In the records that follow, locate every line with "panel" and extract it.

+++ EXTRACTED ENTRIES +++

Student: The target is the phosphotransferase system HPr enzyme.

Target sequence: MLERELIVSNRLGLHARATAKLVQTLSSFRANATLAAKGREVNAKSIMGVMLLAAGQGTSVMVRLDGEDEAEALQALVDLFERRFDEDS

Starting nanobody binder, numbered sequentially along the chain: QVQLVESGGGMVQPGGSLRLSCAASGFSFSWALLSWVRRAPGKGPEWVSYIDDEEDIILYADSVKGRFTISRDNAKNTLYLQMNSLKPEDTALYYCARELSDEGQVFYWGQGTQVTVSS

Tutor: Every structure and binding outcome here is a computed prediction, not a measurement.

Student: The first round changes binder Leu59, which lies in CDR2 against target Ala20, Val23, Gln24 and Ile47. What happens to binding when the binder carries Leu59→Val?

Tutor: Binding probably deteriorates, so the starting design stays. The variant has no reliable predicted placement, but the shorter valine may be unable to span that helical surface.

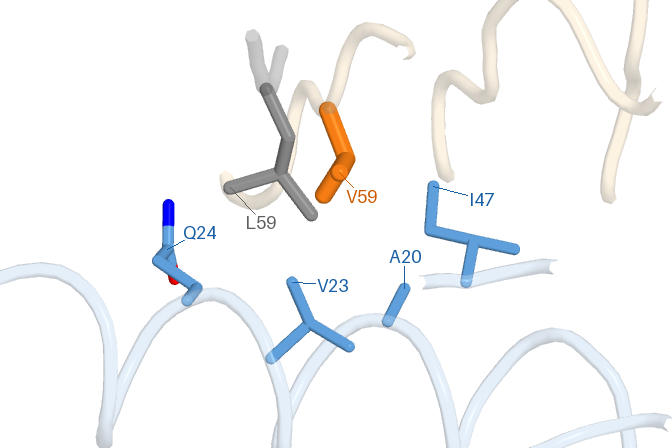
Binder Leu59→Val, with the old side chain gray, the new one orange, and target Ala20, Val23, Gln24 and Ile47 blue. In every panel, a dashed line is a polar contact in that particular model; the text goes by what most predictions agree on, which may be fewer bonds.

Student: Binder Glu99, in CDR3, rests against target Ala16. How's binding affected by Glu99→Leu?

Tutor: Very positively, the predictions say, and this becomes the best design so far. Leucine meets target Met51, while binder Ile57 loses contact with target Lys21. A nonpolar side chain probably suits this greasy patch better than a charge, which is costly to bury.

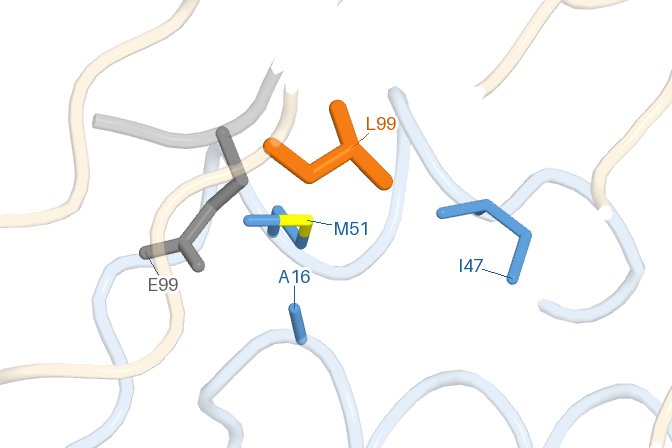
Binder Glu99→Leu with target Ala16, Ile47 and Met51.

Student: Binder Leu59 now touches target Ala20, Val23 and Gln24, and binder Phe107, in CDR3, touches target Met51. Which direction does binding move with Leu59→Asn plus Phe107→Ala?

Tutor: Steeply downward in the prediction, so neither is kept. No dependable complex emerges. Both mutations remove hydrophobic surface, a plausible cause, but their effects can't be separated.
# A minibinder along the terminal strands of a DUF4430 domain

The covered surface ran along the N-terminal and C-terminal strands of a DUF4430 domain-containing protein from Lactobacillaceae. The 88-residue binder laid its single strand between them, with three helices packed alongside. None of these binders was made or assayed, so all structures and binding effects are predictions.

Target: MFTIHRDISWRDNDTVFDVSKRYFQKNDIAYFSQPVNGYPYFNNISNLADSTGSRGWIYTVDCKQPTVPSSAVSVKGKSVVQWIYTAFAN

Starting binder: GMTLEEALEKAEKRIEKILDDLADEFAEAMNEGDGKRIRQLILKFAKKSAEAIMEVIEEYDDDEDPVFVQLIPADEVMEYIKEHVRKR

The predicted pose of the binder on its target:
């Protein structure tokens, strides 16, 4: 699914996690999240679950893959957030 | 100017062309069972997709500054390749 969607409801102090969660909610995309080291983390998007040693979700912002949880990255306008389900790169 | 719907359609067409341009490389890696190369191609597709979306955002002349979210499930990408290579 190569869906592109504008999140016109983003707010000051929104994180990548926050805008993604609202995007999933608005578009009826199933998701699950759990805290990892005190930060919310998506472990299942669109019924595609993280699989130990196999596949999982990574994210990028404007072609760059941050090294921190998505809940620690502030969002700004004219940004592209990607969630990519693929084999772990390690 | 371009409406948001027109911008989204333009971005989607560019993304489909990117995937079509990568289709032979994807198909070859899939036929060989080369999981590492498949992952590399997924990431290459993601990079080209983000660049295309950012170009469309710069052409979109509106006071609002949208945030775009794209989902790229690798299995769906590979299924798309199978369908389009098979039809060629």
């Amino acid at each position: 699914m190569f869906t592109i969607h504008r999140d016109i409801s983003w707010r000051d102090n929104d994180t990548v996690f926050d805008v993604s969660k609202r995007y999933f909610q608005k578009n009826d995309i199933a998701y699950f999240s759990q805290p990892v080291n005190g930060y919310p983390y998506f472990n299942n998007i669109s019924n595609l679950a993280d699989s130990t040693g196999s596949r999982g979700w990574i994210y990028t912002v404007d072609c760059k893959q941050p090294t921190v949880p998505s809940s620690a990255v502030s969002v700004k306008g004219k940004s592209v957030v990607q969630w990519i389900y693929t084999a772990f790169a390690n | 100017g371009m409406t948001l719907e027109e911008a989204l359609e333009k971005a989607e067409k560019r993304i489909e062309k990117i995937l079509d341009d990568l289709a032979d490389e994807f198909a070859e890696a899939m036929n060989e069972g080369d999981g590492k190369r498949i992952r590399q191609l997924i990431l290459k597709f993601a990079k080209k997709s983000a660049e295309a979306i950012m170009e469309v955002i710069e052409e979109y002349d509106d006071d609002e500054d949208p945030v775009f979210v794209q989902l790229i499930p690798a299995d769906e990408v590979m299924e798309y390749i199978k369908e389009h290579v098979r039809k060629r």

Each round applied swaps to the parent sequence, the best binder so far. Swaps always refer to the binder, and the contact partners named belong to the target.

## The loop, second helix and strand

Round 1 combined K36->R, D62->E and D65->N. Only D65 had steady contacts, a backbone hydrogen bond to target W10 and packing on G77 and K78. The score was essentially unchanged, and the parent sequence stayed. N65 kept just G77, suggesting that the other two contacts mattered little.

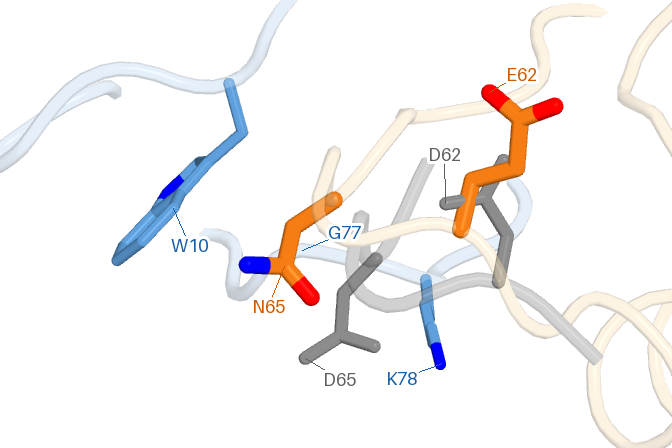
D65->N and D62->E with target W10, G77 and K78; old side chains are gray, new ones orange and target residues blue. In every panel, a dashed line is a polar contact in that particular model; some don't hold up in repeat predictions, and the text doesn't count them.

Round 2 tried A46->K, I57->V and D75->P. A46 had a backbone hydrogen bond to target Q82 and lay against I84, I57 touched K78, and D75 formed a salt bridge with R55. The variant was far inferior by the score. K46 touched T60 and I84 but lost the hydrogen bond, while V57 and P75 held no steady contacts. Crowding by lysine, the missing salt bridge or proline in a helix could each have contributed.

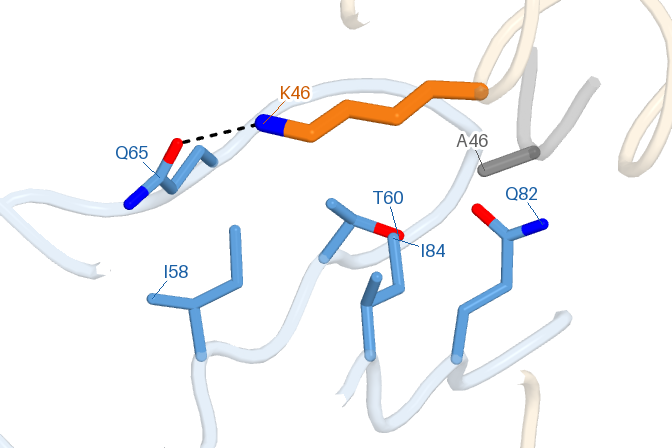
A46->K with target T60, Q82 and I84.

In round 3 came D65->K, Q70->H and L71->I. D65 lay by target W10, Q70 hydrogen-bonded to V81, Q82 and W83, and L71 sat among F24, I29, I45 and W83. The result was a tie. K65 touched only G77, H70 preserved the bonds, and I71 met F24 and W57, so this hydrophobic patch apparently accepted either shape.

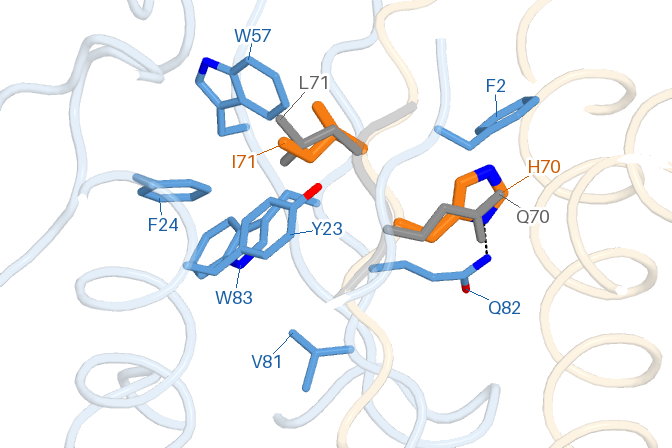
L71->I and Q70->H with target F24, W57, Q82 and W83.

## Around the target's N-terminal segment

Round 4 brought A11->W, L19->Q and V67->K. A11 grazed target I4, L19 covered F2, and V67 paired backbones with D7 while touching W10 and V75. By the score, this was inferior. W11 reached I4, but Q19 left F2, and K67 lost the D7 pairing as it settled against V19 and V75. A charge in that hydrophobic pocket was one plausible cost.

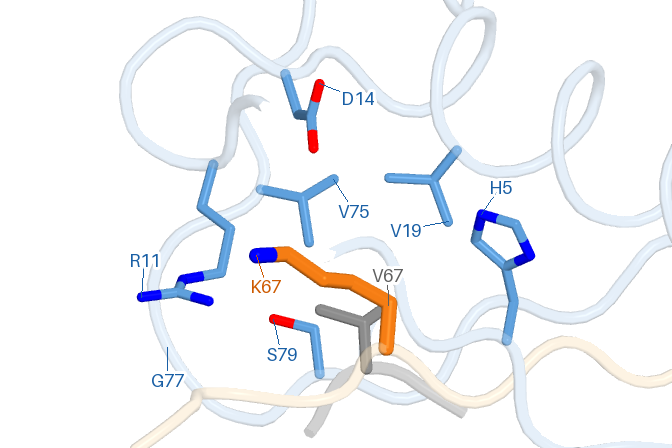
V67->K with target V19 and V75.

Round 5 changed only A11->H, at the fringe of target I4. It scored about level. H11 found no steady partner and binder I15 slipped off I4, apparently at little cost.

+++

▸ **SOLUTION TO THE PROBLEM**:
Binder Leu59→Val, with the old side chain gray, the new one orange, and target Ala20, Val23, Gln24 and Ile47 blue. In every panel, a dashed line is a polar contact in that particular model; the text goes by what most predictions agree on, which may be fewer bonds.
D65->N and D62->E with target W10, G77 and K78; old side chains are gray, new ones orange and target residues blue. In every panel, a dashed line is a polar contact in that particular model; some don't hold up in repeat predictions, and the text doesn't count them.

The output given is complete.